In support of her argument, Erb calls attention to the over $5 billion in revenue generated by college athletic programs in public universities last year and to football-related expenditures in excess of $70 million by schools like Auburn and Ohio State. But these figures are misleading when considered in the abstract.

In a 2010 report published by the NCAA, Professor Daniel L. Fulks, Ph.D., CPA, offers a pragmatic representation of the financial aspects of collegiate athletics. For Football Bowl Subdivision athletic programs (formerly known as Division 1-A), the median figure for revenue generated during 2009 was $32,264,000; the corresponding figure for expenses incurred was $45,887,000. For Football Championship Subdivision athletic programs (formerly known as Division I-AA), the median figure for revenue generated during 2009 was $2,886,000; the corresponding figure for expenses incurred was $12,019,000. For Division I athletic programs without football (formerly known as Division I-AAA), the median figure for revenue generated during 2009 was $2,099,000; the corresponding figure for expenses was $10,502,000.

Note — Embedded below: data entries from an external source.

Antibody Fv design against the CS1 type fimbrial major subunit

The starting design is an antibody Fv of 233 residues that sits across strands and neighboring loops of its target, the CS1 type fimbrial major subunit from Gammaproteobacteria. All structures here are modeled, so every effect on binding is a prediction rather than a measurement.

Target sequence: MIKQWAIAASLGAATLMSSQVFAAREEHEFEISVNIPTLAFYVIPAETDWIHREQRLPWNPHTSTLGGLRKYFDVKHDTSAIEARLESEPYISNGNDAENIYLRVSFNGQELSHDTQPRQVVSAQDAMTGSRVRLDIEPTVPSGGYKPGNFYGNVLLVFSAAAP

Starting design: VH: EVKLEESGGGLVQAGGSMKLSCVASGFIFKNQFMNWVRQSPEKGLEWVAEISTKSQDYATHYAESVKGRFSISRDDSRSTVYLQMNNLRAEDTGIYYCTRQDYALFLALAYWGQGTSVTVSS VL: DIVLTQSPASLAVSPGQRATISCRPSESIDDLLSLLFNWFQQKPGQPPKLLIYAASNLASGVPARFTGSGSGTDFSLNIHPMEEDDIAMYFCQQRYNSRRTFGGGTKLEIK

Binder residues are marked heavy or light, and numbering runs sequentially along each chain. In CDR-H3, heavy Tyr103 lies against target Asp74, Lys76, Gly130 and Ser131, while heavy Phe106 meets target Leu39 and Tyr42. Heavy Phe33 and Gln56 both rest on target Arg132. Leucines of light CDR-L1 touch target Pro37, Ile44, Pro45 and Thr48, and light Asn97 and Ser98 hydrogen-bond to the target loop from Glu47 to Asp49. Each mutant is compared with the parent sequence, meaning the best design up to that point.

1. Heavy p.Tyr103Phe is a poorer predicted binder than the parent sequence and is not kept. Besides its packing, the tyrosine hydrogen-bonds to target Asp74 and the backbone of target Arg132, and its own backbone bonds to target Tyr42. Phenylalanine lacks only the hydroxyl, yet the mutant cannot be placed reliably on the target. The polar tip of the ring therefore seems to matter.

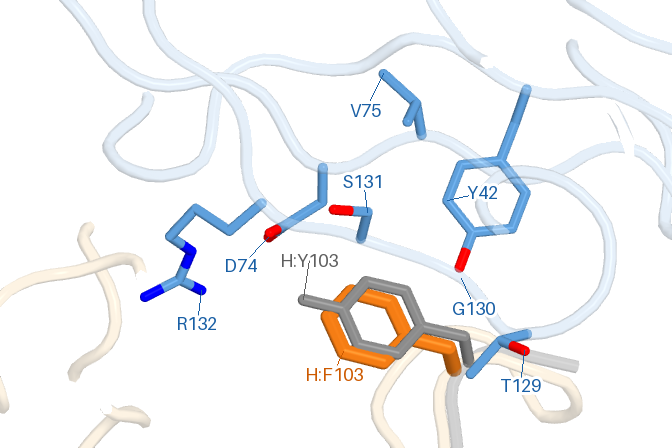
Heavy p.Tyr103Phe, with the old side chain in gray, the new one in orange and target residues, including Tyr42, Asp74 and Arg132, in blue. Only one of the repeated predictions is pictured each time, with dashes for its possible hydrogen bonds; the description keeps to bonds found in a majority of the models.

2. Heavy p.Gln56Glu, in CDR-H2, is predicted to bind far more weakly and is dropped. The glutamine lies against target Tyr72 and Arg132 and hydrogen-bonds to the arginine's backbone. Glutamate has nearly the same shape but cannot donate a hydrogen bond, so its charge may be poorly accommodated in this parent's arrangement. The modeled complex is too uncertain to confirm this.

With the median expenses of Division I athletics exceeding median revenues by $8.4 - $13.6 million, this is not the type of operation that comes to mind as a for-profit venture.

Still, Erb is right to call attention to the issue because although not every athletic program is being operated with an improper profit motive, a significant minority of programs probably are. In the end, the relevant question is one of profit motive. If an athletic program's primary purpose is profit, then tax-exempt status is not appropriate. However, the presence or absence of a profit motive must be evaluated on a program-by-program basis. Otherwise, undue hardship would be imposed upon many compliant colleges and universities.

But is a program-by-program evaluation practical? Probably not. The benefit of any additional tax revenue generated by revoking the tax-exempt status of a few non-compliant athletic programs would almost certainly be outweighed by the costs associated with establishing and operating a governmental program to evaluate the profit motives of collegiate athletic programs.